The study provides a virtual model of the retina, which helps predicting the rate and pattern of this damage cascade. Based on a patient´s retinal vascular structure, probability calculations are made to create a personalized map of strategic points to target in laser therapy.
“Our analysis suggests treatment of the retina with a large number of very small laser burns could prevent this ‘domino-like’ progressive loss of small retinal blood vessels and prevent elevation of VEGF and the major complications of diabetic retinopathy,” – Thomas Gast, ophthalmologist and senior scientist, IU School of Optometry
Week 29 – Study suggests that diabetes could be caused by the failure of a few ‘privileged’ beta cells
Instead of depending on all beta cells in the pancreas, the synthesis and secretion of insulin could be dictated by certain hubs of specialised beta cells.
The study at Imperial College London was done using optogenetic and photopharmacological methods on pancreatic islets from rats and humans. In these types of studies the signalling pathways of modified cells are controlled with light, and in this study it was done in order to map the glucose response hierarchy of beta cells. When the function of certain beta cells was turned off, their islets stopped responding to glucose. The percentage of these ‘conductor’ beta cells was deteremined to be as little as 1-10% of all beta cells.
“It has long been suspected that ‘not all cells are equal’ when it comes to insulin secretion. These findings provide a revised blueprint for how our pancreatic islets function, whereby these hubs dictate the behaviour of other cells in response to glucose.” – Dr David Hodson, University of Birmingham
This insight into the roles of beta cells could pave way for new precision therapies that target these crtical hubs in the pancreas.
Week 32 – Scientists have discovered a new link between muscle fat accumulation and insulin resistance
A protein that functions as DNA binder and transcription activator in glucose related gene regulation, MondoA. It is a key factor in whether muscle cells burn or store fat, normally turning a oversupply of glucose into stored fat.
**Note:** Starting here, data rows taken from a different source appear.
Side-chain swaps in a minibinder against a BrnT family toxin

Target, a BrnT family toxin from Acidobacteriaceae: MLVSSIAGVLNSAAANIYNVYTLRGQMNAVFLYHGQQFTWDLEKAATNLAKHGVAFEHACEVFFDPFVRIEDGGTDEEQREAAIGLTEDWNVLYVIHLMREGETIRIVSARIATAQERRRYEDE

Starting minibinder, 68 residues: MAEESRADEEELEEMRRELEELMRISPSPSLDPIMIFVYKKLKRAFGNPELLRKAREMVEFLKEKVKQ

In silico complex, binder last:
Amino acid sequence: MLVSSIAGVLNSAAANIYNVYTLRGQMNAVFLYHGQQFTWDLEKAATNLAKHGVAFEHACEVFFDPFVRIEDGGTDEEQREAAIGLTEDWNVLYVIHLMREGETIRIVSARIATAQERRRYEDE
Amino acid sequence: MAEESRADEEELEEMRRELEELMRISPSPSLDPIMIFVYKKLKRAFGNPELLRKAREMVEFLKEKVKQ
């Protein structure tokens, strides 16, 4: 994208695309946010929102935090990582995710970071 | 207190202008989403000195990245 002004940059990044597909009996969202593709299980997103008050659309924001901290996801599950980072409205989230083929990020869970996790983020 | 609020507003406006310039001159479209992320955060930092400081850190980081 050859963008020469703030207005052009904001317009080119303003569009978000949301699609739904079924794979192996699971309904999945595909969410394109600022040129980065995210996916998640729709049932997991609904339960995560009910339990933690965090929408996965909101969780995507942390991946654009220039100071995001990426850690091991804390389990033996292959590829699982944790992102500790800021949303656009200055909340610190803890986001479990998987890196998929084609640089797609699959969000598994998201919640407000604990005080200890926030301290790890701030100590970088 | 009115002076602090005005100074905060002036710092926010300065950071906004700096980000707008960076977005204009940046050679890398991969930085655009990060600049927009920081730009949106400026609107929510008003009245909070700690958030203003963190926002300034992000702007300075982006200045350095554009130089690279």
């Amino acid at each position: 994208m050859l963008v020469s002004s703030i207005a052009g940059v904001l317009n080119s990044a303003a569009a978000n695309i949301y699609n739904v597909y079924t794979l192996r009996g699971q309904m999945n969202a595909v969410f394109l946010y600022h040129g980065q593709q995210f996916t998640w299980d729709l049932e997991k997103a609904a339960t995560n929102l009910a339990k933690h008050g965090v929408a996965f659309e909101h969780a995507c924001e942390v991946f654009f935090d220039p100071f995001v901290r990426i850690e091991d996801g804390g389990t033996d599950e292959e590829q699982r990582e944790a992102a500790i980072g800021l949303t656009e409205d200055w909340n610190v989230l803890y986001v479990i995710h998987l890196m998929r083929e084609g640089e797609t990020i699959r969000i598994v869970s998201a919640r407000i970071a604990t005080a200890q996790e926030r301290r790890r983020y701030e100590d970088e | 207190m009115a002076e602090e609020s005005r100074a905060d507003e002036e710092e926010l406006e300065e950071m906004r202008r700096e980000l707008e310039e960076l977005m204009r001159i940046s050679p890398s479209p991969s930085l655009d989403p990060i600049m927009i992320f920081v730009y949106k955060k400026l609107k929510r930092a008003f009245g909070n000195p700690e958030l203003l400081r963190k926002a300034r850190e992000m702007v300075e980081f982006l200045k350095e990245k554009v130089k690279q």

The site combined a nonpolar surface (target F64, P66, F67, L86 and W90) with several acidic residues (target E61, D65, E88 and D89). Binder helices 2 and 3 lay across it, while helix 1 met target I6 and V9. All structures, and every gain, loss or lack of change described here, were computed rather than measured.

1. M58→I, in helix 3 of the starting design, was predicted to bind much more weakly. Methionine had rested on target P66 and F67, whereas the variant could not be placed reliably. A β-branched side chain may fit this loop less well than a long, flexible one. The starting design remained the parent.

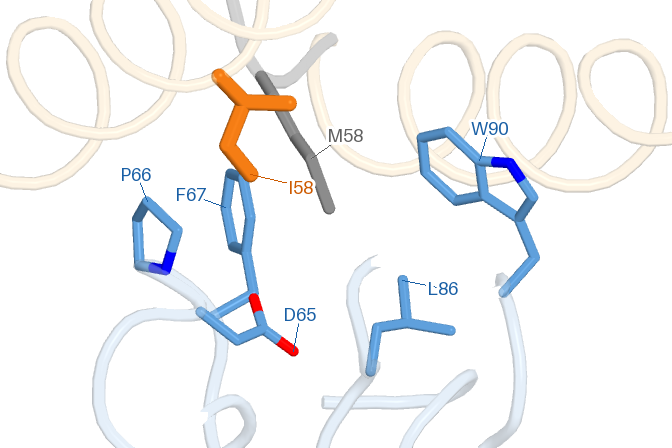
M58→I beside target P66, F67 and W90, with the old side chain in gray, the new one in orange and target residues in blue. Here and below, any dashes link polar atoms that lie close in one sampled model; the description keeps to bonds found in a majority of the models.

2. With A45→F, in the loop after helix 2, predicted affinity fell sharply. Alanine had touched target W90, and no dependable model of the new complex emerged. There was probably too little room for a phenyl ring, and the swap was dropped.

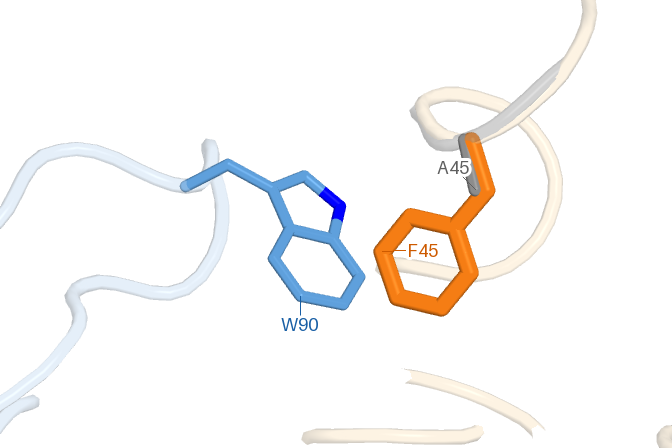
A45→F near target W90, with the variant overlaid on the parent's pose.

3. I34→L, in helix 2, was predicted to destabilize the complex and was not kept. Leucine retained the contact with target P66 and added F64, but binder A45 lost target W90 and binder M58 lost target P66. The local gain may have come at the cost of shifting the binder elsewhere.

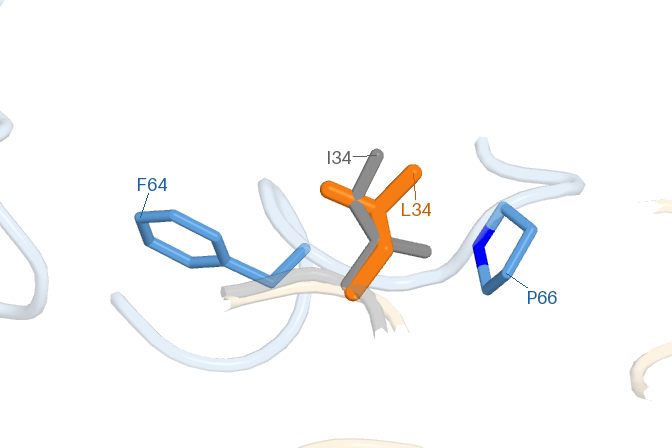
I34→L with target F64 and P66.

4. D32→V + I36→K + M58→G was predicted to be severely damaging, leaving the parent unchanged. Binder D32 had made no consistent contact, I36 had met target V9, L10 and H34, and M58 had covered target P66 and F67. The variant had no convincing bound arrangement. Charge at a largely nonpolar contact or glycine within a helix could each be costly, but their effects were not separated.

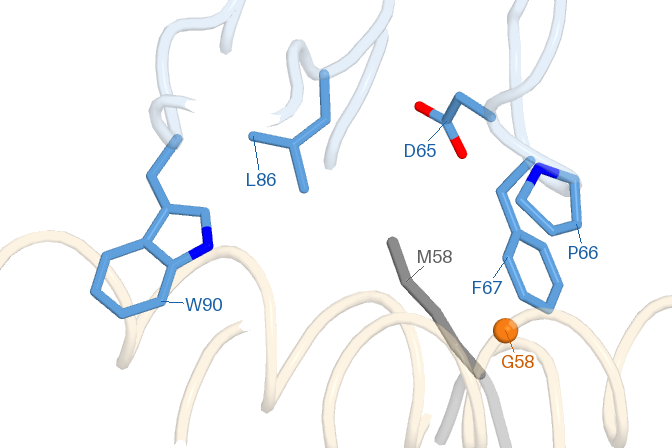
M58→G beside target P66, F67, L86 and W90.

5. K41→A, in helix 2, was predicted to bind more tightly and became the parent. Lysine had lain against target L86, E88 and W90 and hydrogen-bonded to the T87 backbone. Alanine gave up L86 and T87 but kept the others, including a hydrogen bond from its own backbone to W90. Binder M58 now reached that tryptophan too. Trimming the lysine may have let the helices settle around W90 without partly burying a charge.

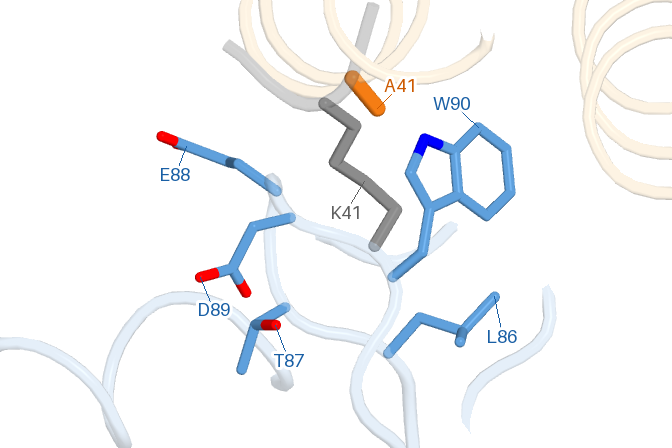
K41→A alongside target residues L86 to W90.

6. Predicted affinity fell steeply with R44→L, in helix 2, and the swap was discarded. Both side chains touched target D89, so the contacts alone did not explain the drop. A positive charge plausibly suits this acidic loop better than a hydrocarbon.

An excessive fat coversion rate will, however, turn the function of MondoA more into insulin signalling inhibition.
The research at Sanford-Burnham Prebys Medical Discovery Institute focused on the main insulin responder of the body, skeletal muscle. The team considers MondoA as a potential blocking target for treating early stage T2D.
Week 33 – Another protein linked to T2D
Another T2D related protein discovery that gives a new clue to understanding the link between accumulated fat and insulin resistance. The lack of protein PTRF Cavin-1 causes loss of fat cells, which in turn causes mistargeting of fat, supposedly promoting insulin resistance.
An abundance of fat cells should therefore, in principle, protect from insulin resistance. However, overburdening of Cells in making new PTRF in response to excessive nutrition might be the reason why fat cell loss would happen even in obese individuals.